### Task brief
Below are some entries. Copy each line that holds the string "lyase".

### Provided records
==========
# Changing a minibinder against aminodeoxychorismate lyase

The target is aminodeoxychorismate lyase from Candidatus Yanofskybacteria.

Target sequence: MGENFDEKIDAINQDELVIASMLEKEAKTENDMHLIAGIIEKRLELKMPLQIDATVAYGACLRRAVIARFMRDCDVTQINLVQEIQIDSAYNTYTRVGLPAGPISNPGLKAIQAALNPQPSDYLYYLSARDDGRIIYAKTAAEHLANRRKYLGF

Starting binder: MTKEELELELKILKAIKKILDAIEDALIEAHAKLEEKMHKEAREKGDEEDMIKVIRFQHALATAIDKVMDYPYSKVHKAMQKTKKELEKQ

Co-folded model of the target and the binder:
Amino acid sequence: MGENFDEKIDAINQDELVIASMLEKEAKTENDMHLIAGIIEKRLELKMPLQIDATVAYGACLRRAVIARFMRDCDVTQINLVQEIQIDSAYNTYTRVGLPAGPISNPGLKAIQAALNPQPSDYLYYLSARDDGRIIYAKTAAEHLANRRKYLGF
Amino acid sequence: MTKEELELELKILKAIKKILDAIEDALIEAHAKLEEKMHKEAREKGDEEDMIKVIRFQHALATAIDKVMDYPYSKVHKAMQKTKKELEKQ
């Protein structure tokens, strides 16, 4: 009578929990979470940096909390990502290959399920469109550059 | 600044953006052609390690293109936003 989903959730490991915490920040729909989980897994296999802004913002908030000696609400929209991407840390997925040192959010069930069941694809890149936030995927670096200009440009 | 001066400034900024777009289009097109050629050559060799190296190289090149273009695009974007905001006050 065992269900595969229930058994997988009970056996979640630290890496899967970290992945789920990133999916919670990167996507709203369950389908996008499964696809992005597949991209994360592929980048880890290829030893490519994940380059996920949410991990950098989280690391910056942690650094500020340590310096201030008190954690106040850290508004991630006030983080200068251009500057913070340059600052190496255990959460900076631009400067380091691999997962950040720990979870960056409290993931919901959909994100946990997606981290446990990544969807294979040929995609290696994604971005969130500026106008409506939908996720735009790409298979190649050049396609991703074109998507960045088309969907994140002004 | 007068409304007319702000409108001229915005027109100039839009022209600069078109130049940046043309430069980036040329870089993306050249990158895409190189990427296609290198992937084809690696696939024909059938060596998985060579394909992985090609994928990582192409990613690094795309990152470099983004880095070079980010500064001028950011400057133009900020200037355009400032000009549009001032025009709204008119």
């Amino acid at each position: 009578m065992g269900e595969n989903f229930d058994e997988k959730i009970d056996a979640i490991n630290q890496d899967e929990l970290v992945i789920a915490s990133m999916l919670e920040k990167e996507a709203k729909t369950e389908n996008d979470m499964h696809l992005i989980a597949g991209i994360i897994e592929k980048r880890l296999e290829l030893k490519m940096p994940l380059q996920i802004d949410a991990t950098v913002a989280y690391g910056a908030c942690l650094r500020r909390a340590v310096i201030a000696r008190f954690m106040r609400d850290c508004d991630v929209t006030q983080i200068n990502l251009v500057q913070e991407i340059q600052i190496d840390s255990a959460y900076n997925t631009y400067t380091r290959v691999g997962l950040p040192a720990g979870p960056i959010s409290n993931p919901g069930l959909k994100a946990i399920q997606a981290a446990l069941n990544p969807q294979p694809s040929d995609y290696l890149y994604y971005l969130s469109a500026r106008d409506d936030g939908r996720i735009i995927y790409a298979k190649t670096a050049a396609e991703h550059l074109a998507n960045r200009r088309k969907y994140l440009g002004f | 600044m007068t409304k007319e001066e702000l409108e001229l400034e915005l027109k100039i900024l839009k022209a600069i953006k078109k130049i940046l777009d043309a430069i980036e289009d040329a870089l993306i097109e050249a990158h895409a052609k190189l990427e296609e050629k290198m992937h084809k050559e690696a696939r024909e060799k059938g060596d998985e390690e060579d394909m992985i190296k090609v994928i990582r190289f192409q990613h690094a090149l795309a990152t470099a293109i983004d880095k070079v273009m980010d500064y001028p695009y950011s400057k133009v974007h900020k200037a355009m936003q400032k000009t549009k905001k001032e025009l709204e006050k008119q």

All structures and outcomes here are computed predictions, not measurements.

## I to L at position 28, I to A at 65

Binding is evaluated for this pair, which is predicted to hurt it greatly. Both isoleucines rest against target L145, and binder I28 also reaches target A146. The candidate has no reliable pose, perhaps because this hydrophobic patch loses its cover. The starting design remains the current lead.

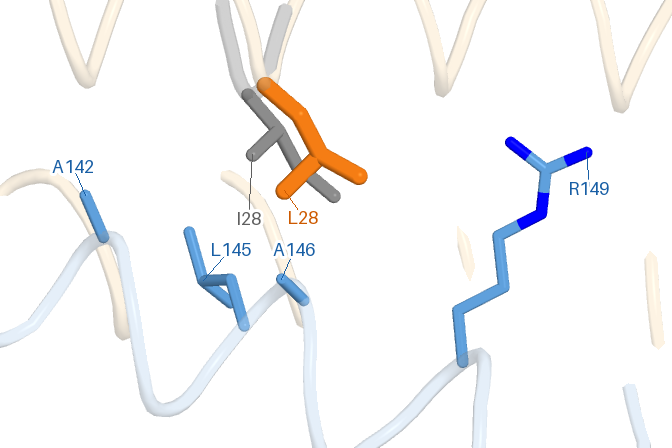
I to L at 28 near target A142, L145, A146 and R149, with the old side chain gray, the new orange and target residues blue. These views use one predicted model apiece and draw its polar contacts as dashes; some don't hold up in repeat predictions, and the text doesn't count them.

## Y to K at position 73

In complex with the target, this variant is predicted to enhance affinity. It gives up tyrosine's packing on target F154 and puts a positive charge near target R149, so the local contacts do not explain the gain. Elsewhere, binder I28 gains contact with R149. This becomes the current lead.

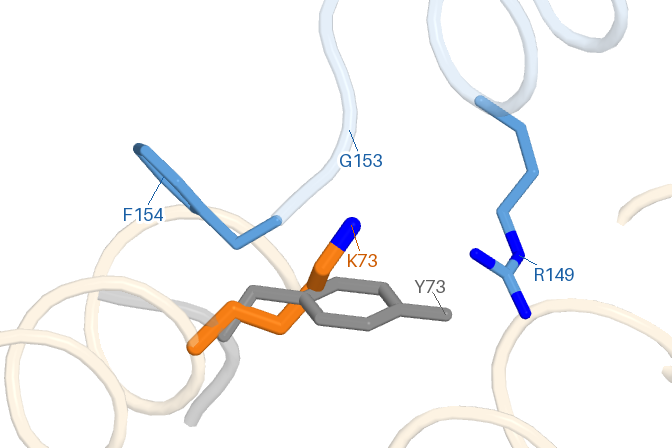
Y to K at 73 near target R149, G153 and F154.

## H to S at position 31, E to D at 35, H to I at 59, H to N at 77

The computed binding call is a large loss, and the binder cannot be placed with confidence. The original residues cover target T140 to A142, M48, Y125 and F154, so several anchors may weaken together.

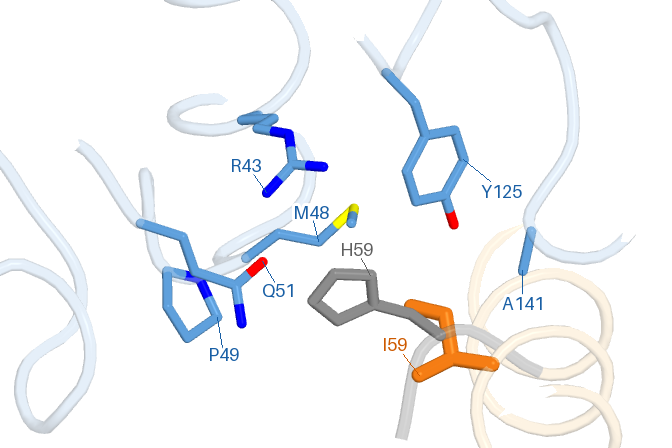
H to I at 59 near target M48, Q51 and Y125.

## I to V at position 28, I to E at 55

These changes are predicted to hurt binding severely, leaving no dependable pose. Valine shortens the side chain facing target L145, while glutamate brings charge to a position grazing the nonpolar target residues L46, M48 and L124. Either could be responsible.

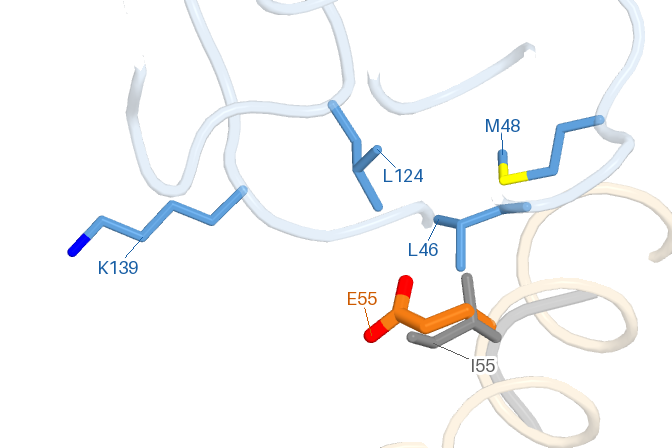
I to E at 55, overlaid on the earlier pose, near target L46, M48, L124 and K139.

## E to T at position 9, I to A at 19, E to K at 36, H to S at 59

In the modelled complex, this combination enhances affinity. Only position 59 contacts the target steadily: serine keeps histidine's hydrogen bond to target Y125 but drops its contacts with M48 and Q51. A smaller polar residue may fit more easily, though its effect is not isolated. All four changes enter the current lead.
==========
### Result of the exercise
# Changing a minibinder against aminodeoxychorismate lyase
The target is aminodeoxychorismate lyase from Candidatus Yanofskybacteria.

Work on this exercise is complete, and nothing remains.